Une géométrie née du chantier

Ici, la géométrie ne part pas d’une figure tracée pour elle-même. Elle répond à une contrainte de construction : obtenir une forme prescrite tout en conservant une aire prescrite. Modifier la forme sans modifier l’aire, ou agrandir l’aire sans changer la forme, exige davantage qu’un simple relevé au cordeau. Il faut établir des relations valables pour toutes les figures construites selon la même règle.

Le sutra i.48 exprime ainsi une relation entre les côtés d’un rectangle et sa diagonale. La « corde tendue » ne sert pas seulement à mesurer : elle relie des aires produites par les côtés et par la diagonale. La formulation est concrète, mais la règle est générale.

$$a^2+b^2=c^2$$

Cette manière de raisonner transforme un problème matériel en propriété géométrique. Une construction réussie n’est plus seulement un résultat pratique : elle devient une démonstration que certaines formes obéissent à une même relation.

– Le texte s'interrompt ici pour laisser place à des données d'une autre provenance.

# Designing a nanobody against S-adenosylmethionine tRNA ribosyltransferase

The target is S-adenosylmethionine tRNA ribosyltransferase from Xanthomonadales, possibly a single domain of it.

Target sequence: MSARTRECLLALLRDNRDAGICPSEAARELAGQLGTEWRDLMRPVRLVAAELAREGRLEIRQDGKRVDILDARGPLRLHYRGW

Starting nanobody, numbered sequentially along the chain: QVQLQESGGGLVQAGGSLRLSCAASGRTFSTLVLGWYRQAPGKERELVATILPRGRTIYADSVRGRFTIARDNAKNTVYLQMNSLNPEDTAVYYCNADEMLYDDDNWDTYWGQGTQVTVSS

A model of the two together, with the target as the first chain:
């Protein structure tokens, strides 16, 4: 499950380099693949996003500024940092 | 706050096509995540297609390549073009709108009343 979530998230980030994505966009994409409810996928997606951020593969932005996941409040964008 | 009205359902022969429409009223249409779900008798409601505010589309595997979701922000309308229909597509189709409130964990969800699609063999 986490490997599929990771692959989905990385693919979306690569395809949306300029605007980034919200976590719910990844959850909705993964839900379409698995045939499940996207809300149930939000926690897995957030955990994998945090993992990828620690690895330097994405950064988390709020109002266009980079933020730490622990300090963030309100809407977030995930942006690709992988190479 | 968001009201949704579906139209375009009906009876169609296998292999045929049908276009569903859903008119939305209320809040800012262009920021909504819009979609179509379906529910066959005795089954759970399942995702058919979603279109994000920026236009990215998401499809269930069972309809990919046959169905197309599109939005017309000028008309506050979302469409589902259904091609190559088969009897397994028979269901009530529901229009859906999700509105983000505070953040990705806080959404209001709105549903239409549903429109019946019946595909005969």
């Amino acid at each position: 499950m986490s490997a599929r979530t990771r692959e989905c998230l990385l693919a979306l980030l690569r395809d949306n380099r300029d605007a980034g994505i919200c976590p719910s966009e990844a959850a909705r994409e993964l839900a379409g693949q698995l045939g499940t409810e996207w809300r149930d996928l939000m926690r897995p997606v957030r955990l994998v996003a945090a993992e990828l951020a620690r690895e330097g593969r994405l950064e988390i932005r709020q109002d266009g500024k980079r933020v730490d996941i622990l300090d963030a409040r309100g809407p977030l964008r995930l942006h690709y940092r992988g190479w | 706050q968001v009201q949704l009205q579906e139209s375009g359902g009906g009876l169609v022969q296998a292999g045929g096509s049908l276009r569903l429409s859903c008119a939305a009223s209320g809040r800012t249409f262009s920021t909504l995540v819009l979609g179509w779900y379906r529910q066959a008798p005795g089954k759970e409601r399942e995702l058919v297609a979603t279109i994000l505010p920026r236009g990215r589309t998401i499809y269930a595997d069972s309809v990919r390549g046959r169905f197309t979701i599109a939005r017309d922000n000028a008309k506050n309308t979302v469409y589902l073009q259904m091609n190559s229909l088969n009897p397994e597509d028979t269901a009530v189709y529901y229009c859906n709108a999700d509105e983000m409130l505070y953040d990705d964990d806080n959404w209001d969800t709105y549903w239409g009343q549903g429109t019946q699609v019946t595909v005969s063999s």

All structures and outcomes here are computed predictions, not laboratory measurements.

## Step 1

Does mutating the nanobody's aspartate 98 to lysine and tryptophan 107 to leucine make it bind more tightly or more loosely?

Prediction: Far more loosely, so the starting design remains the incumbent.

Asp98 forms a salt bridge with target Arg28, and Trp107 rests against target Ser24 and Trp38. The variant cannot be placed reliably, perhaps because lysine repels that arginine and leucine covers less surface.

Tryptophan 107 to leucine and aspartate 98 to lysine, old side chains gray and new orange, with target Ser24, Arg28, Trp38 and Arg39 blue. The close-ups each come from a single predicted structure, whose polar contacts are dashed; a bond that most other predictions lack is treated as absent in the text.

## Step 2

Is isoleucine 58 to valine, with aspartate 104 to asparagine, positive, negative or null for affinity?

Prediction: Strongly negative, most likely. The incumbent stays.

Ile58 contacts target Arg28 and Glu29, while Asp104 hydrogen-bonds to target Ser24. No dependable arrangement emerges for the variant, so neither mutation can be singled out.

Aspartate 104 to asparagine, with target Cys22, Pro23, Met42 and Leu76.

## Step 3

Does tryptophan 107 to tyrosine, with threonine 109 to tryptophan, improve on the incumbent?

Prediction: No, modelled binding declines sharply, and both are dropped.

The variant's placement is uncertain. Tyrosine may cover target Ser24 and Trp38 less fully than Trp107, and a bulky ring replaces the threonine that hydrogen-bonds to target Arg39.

Quand la mesure ne suffit plus

La diagonale d’un carré pose une difficulté particulière. Elle ne correspond pas à une fraction simple du côté. Les sutras i.61-62 proposent alors un calcul par sommes de fractions, et non une approximation obtenue par mesure.

$$\sqrt{2}\approx1+\frac{1}{3}+\frac{1}{3\cdot4}-\frac{1}{3\cdot4\cdot34}=\frac{577}{408}\approx1{,}414216$$

Cette valeur est exacte jusqu’à la cinquième décimale. L’intérêt historique est moins dans le résultat isolé que dans le geste intellectuel : une grandeur qui échappe à la mesure directe peut être approchée par un procédé de calcul.

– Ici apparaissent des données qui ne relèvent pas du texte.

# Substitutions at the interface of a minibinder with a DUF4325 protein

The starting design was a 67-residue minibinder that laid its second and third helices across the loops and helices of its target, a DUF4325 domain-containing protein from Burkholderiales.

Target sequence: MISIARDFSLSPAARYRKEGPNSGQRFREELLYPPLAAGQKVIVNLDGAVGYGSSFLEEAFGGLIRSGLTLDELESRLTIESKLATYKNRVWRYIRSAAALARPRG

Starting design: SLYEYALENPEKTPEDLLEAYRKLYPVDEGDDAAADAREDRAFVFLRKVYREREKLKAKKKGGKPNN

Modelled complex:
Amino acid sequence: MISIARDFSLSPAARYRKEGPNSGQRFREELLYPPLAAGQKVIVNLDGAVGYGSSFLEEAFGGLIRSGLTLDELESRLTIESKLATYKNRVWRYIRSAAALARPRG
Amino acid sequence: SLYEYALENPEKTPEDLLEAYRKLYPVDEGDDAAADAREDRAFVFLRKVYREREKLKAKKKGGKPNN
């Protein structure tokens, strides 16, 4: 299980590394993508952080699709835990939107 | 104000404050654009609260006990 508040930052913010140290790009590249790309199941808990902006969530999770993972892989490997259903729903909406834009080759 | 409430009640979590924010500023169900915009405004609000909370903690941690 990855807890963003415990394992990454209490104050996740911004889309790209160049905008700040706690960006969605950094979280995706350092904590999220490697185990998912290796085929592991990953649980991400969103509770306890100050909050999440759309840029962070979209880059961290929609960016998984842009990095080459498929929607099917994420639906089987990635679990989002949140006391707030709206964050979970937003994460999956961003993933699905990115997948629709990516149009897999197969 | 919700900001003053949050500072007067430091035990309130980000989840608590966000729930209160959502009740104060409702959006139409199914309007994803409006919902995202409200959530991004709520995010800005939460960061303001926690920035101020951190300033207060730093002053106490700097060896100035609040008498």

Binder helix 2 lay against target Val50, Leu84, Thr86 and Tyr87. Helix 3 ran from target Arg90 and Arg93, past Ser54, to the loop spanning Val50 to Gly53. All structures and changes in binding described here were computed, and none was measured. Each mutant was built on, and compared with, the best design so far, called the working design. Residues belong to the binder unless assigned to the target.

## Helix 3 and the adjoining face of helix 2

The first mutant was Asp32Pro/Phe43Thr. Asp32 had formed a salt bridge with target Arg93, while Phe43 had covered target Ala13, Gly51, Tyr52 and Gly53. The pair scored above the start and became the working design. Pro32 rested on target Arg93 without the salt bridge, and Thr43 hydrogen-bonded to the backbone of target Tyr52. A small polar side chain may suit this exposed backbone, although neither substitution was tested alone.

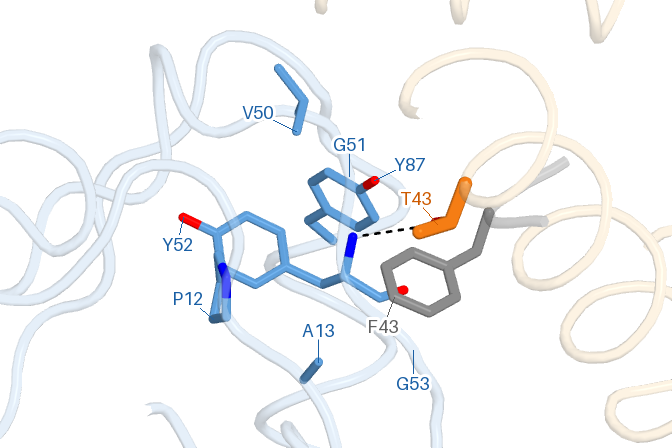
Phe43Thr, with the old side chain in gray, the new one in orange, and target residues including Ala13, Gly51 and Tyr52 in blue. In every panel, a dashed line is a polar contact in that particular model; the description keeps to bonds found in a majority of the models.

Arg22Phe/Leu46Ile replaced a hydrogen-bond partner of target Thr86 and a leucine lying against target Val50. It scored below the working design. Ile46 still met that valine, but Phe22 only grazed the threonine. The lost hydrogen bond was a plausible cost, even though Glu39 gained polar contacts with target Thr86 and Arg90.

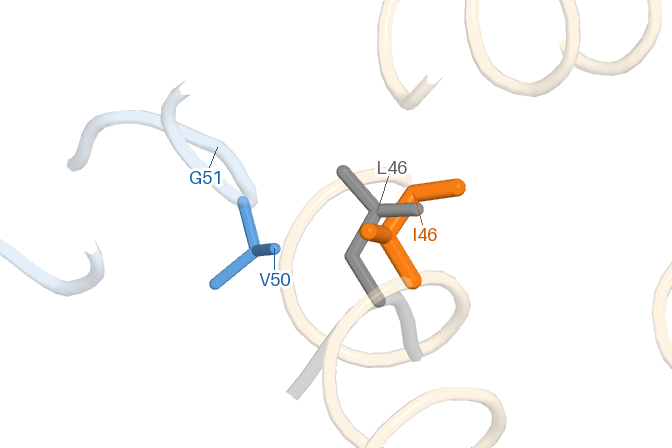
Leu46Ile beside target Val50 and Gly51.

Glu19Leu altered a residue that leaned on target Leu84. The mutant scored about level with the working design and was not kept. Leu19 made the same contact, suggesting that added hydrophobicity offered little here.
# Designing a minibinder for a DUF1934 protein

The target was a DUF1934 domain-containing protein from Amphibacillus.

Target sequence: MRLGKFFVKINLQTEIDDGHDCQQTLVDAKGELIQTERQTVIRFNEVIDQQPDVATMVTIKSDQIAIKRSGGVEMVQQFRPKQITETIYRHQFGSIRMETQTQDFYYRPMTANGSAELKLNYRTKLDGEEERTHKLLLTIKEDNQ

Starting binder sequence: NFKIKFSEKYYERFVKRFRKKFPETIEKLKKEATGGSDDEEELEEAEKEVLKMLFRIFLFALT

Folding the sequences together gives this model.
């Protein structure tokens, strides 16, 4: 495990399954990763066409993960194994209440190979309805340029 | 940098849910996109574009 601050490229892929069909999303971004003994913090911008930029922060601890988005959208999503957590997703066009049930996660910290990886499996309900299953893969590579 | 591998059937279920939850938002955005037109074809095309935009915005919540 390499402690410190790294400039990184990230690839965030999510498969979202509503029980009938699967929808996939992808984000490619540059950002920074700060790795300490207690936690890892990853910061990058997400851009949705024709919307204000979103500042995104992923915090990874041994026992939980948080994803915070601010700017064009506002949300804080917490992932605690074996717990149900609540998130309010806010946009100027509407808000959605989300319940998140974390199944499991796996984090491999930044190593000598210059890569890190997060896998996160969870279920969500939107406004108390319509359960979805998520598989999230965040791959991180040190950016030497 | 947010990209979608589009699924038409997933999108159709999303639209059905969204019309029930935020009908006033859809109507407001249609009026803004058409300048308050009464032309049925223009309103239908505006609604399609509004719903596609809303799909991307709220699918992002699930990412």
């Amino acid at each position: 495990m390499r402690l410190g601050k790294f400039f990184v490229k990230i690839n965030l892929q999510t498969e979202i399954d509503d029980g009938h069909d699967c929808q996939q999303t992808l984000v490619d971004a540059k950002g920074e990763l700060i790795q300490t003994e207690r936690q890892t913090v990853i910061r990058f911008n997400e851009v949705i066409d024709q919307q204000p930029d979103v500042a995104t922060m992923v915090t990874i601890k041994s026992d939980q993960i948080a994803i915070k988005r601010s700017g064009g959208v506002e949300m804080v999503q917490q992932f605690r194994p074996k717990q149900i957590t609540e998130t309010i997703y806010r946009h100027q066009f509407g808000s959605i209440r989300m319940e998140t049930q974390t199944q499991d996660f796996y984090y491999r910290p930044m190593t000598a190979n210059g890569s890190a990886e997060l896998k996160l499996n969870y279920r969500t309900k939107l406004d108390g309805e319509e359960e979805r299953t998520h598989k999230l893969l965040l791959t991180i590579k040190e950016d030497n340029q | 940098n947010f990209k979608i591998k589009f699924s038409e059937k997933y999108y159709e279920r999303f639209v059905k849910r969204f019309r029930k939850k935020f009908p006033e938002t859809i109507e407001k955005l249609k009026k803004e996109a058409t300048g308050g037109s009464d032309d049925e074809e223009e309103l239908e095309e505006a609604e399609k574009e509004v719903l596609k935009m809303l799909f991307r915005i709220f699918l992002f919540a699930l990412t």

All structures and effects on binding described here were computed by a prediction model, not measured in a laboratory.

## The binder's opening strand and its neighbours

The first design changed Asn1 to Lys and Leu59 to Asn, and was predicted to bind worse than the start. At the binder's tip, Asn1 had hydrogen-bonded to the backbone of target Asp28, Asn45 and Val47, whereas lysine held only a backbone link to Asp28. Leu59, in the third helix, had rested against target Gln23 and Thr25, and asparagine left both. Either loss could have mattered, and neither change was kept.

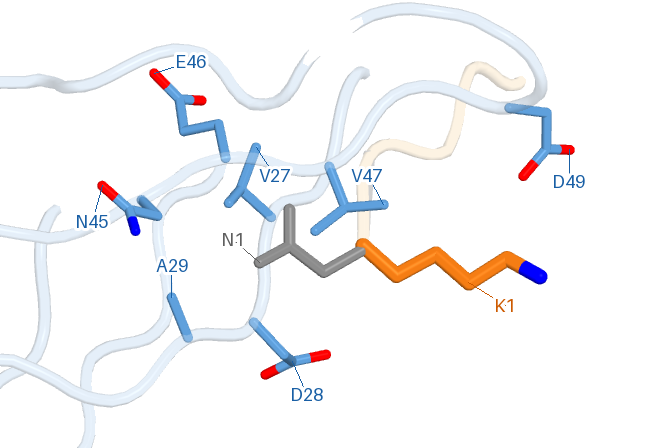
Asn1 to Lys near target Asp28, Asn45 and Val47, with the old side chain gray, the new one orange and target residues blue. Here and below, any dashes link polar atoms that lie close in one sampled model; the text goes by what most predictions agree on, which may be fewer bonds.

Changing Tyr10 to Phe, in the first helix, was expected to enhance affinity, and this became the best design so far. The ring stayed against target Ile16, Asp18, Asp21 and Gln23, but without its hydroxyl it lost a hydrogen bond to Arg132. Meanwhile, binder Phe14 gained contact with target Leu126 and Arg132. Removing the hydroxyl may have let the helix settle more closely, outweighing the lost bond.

Des formes différentes, une même aire

Le sutra i.58 donne aussi une construction pour passer d’un carré à un cercle de même aire. Cette « quadrature » prise dans l’autre sens montre que les formes peuvent changer sans que la quantité d’espace construite change. L’autel devient ainsi un lieu où l’on apprend à distinguer la figure visible de la relation mathématique qui la gouverne.

C’est pourquoi ce texte compte dans l’histoire des sciences : des exigences de construction y conduisent à des règles abstraites, réutilisables bien au-delà du chantier.